== Assignment ==
Print only the lines running from the line with "With heavy S99Y" to the final line below, both included, exactly as written and without the pictures.

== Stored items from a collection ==
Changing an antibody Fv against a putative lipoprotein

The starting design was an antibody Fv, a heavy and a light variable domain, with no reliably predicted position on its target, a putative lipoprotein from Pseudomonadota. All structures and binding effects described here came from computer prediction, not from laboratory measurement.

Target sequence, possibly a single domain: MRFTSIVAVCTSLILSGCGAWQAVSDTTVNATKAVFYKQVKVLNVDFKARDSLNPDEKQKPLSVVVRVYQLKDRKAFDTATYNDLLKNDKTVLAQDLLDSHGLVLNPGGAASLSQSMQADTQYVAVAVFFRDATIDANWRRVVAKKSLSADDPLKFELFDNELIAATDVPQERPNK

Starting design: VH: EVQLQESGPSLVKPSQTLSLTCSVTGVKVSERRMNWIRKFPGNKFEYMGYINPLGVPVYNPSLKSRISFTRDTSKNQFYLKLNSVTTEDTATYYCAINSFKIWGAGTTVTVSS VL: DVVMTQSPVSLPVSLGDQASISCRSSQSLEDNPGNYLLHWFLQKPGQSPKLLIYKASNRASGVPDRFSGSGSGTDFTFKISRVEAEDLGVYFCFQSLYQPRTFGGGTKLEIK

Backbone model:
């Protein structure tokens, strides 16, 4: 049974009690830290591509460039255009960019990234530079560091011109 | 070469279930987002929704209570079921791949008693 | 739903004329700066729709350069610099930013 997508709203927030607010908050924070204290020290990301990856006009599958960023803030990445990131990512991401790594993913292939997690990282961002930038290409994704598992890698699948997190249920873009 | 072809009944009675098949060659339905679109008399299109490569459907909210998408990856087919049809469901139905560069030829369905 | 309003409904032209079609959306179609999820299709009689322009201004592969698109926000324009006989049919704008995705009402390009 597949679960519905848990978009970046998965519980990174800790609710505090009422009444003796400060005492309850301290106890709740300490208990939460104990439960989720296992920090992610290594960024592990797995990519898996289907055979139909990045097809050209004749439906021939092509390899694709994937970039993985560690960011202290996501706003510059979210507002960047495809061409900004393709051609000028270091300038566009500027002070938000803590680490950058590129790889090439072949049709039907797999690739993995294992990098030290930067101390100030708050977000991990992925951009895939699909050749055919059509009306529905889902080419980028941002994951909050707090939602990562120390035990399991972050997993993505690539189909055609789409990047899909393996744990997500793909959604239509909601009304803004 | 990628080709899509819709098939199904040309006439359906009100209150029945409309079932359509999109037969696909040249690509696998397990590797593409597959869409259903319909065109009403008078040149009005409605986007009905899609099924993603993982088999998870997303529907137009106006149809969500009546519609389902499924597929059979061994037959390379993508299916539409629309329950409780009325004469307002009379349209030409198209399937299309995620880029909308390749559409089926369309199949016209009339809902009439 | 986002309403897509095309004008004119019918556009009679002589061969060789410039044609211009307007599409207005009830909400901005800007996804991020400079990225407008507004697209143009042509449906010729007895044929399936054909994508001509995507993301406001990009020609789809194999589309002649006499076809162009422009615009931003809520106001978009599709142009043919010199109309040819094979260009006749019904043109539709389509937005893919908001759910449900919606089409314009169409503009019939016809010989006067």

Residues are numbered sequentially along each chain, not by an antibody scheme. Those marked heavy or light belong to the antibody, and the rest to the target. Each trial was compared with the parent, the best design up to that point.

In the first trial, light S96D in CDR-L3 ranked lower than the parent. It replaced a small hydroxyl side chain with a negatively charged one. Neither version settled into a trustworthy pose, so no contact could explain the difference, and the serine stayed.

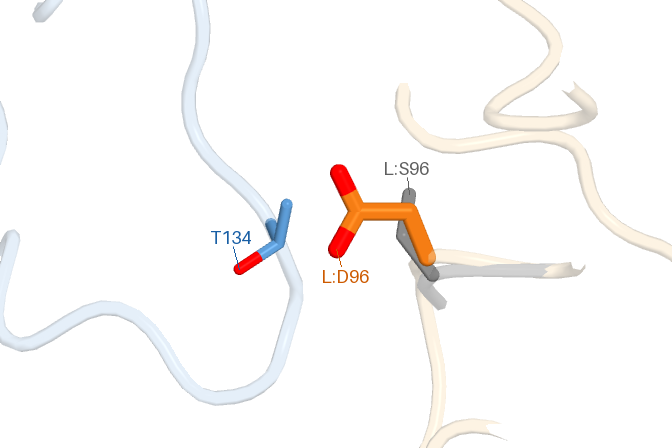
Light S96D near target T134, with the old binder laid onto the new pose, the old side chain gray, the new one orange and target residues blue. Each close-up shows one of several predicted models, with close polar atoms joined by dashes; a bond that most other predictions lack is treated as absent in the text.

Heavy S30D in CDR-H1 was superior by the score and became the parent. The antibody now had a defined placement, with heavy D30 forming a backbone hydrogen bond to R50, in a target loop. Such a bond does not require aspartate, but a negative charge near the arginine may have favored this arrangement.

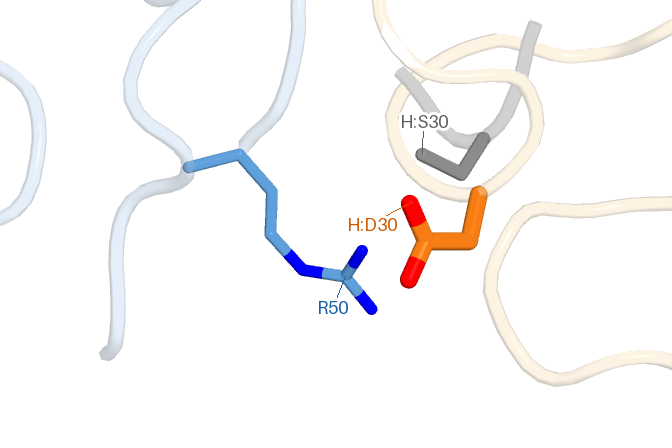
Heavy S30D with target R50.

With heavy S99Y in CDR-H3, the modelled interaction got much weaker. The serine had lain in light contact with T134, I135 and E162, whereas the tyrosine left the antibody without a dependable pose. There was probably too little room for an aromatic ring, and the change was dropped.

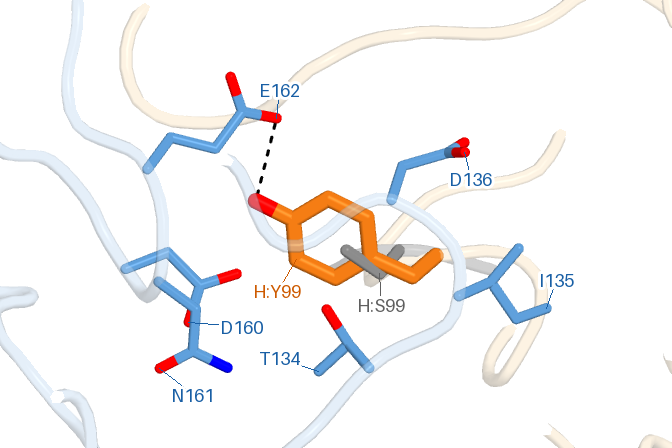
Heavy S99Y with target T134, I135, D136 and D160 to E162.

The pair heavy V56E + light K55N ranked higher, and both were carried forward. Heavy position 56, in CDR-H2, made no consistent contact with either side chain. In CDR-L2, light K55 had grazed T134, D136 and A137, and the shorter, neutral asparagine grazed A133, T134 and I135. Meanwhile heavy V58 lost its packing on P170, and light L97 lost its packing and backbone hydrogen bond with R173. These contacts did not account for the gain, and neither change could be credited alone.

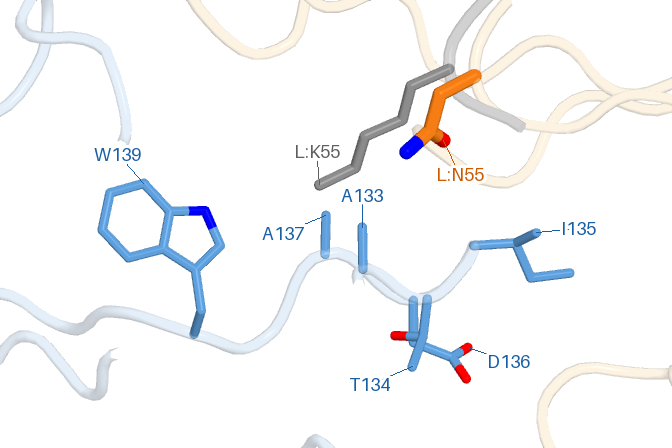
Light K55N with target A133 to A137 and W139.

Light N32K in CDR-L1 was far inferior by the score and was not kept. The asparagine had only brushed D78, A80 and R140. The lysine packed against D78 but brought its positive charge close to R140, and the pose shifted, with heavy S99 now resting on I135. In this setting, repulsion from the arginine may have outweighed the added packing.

== Solution to the exercise ==
With heavy S99Y in CDR-H3, the modelled interaction got much weaker. The serine had lain in light contact with T134, I135 and E162, whereas the tyrosine left the antibody without a dependable pose. There was probably too little room for an aromatic ring, and the change was dropped.

Heavy S99Y with target T134, I135, D136 and D160 to E162.

The pair heavy V56E + light K55N ranked higher, and both were carried forward. Heavy position 56, in CDR-H2, made no consistent contact with either side chain. In CDR-L2, light K55 had grazed T134, D136 and A137, and the shorter, neutral asparagine grazed A133, T134 and I135. Meanwhile heavy V58 lost its packing on P170, and light L97 lost its packing and backbone hydrogen bond with R173. These contacts did not account for the gain, and neither change could be credited alone.

Light K55N with target A133 to A137 and W139.

Light N32K in CDR-L1 was far inferior by the score and was not kept. The asparagine had only brushed D78, A80 and R140. The lysine packed against D78 but brought its positive charge close to R140, and the pose shifted, with heavy S99 now resting on I135. In this setting, repulsion from the arginine may have outweighed the added packing.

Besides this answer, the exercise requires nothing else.